Генерал Альтрихтер услышал. Он кивнул и продолжал:
– На Пятьдесят восьмую дивизию пал выбор как на ударную часть, которой предстоит блокировать прорвавшегося на Волхов неприятеля с юга и окружить его войска.
Фридрих Альтрихтер, доктор философии и автор интересных очерков по вопросам военного образования, в прошлом служивший в Дрезденском военном училище, умел растолковывать стратегические вопросы. Многие немецкие офицеры являлись его выпускниками. Он скончался в плену у русских в 1949 г.

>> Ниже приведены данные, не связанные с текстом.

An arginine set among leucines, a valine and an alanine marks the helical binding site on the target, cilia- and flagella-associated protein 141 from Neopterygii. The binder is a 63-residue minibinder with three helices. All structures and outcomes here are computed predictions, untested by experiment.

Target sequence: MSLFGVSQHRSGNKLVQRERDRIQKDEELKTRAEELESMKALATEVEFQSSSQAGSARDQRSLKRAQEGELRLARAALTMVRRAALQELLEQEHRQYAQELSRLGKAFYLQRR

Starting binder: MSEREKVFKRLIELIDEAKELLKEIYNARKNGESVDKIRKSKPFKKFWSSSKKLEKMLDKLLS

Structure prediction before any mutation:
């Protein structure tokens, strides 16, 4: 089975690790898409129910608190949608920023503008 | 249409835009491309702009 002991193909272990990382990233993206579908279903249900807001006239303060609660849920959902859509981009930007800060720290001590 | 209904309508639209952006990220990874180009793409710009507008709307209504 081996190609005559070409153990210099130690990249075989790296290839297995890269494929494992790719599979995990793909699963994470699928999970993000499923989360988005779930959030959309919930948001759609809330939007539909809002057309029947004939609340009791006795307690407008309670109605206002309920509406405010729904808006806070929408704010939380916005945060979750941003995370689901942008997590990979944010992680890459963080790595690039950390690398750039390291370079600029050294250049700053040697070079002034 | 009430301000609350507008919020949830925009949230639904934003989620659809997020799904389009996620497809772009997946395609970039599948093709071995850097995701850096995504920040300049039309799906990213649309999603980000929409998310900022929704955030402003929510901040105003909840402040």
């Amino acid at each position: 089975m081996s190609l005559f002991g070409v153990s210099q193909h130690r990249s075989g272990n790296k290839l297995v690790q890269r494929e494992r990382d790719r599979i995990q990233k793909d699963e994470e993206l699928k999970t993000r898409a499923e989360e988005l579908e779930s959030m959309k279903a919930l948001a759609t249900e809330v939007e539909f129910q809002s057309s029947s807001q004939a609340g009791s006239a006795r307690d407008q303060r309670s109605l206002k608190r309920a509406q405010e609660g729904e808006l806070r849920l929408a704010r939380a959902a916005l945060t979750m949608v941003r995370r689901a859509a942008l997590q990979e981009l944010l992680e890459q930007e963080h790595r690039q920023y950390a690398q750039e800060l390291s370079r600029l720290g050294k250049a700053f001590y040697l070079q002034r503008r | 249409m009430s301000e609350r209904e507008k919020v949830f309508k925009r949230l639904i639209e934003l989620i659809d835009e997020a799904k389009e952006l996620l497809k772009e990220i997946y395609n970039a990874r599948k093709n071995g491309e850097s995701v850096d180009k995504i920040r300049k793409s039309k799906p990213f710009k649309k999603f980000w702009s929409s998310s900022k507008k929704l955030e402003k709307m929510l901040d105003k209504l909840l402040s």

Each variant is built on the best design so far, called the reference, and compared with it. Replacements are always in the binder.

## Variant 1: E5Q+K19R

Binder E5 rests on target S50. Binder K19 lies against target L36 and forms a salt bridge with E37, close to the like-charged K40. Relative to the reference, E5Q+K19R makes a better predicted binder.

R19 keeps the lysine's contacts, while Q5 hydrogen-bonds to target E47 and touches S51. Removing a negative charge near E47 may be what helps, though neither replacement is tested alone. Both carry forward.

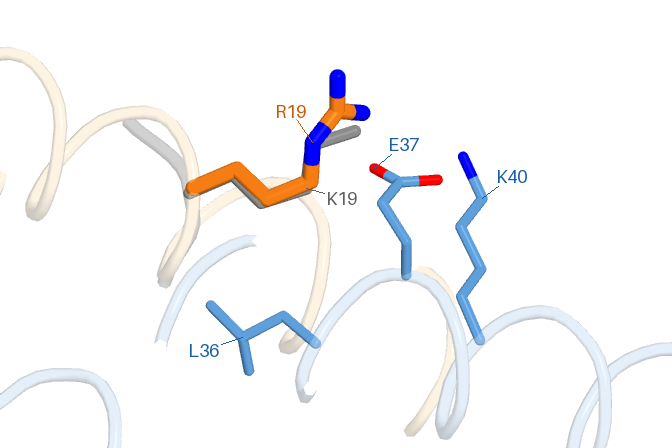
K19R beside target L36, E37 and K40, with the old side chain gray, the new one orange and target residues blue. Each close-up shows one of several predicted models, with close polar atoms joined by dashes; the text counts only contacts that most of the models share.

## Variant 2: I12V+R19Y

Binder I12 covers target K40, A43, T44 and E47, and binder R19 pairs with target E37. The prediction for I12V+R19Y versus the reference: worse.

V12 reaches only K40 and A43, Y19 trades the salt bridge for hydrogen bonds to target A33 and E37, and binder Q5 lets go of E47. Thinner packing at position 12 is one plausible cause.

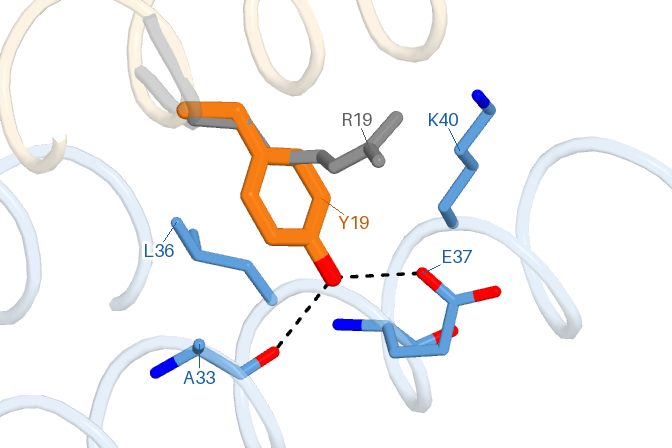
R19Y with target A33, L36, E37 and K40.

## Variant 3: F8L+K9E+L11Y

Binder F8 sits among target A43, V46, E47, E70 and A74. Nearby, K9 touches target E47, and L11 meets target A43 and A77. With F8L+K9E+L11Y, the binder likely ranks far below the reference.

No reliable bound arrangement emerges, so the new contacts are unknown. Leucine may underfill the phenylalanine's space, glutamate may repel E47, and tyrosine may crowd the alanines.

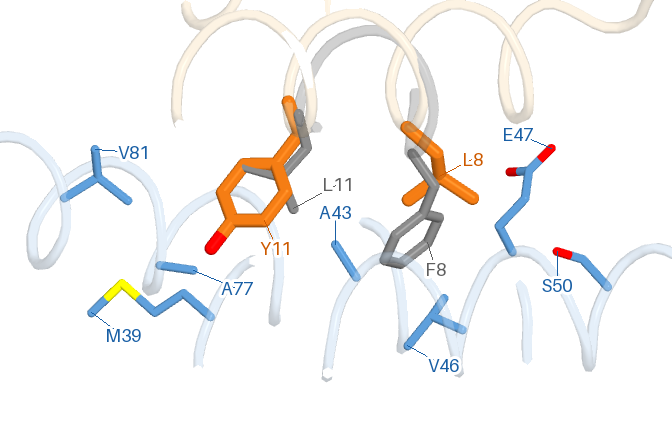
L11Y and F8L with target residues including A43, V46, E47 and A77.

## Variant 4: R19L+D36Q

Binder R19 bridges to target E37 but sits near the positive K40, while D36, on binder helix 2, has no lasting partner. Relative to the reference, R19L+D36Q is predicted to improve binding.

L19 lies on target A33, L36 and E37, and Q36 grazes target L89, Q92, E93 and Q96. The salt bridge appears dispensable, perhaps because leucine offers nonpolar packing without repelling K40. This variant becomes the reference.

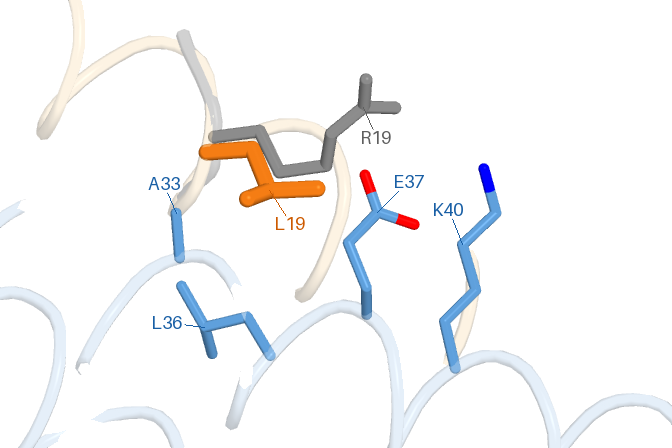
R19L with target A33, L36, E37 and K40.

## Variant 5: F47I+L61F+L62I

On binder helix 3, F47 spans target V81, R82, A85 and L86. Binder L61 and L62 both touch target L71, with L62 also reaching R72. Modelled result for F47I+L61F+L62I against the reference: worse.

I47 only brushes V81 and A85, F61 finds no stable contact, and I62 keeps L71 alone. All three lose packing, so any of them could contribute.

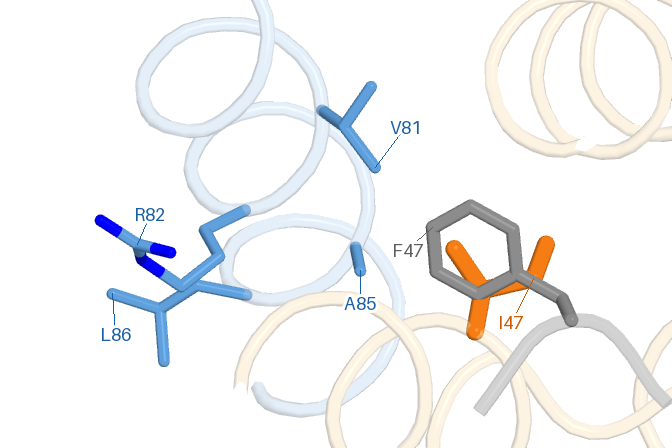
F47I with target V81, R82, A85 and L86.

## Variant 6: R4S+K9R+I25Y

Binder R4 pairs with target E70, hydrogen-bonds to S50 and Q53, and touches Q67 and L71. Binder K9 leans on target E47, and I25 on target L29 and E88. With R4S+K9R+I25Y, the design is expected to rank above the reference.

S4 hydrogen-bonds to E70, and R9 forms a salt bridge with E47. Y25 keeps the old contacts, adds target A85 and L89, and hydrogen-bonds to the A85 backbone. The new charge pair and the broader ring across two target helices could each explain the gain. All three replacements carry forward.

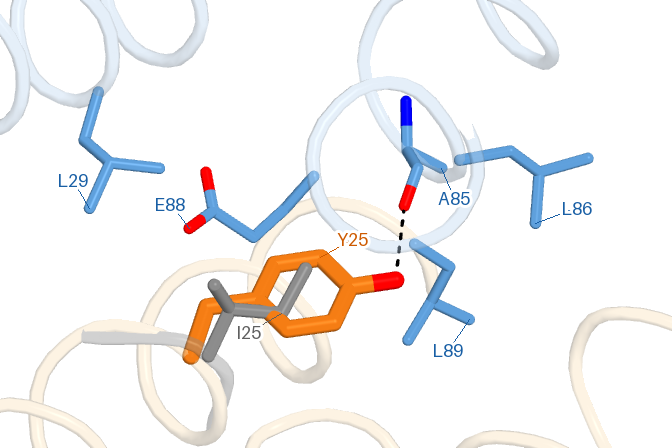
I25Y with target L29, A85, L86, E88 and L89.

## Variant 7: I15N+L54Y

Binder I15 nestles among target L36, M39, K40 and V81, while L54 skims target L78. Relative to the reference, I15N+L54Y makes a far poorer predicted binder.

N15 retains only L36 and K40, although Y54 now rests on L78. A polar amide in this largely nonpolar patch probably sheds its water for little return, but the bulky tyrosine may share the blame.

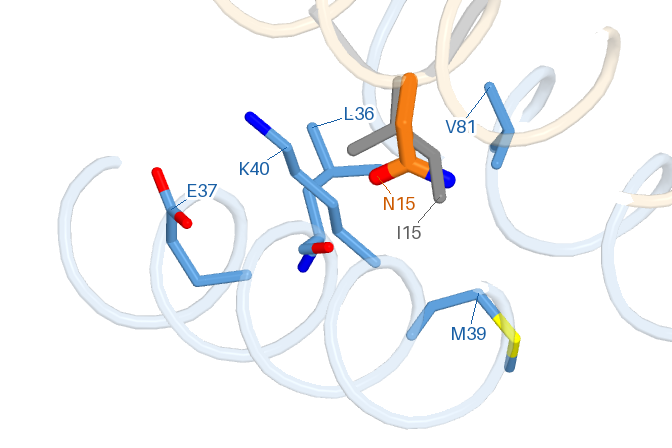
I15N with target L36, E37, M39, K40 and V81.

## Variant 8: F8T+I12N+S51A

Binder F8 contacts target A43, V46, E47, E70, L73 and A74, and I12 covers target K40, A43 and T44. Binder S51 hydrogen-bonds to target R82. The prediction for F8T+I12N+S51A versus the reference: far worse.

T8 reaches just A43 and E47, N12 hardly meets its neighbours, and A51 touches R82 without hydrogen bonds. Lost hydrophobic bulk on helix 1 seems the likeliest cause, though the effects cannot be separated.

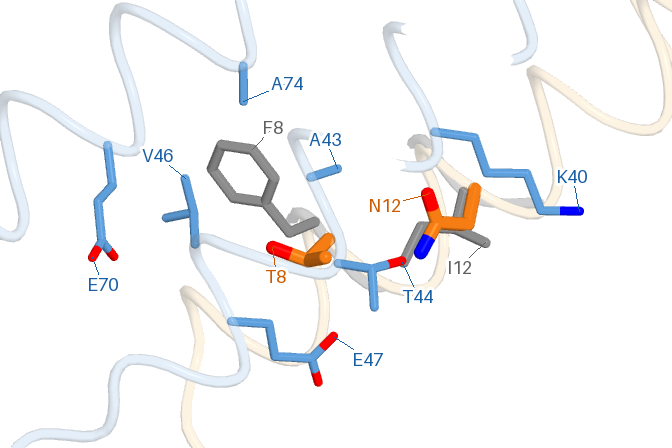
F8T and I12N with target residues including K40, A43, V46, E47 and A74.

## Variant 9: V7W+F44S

Альтрихтер подошел к большой оперативной карте и начал "лекцию":
– Вы видите, какова обстановка: противник крупными силами продвинулся довольно глубоко в наш тыл. Фронтальное боевое соприкосновение уже не может привести к успеху, поскольку мы не располагаем неистощимыми резервами, необходимыми для такого рода операции. Единственный наш шанс – ударить в основание русского прорыва, "перекусить" "тоннель" на входе и изолировать прорвавшиеся войска противника. К счастью, 126 и 215-я пехотные дивизии вновь смогли создать прочные фронты вдоль оконечностей горловины. Под их прикрытием мы сумеем сосредоточиться и ударить по бреши с юга. Полицейские дивизии СС атакуют с севера. Место встречи – росчисть, называемая "Эрикой". Полки 126-й пехотной дивизии и все другие части, действующие в данном районе, включая батальоны испанской Синей дивизии, которая до последнего момента великолепно сражалась, будут подчинены нам. С этими силами мы должны суметь осуществить замысел. Мы просто обязаны, потому что в противном случае на 18-й армии можно ставить крест. Но если нам удастся захлопнуть ловушку, у нас в котле окажутся главные силы двух советских армий.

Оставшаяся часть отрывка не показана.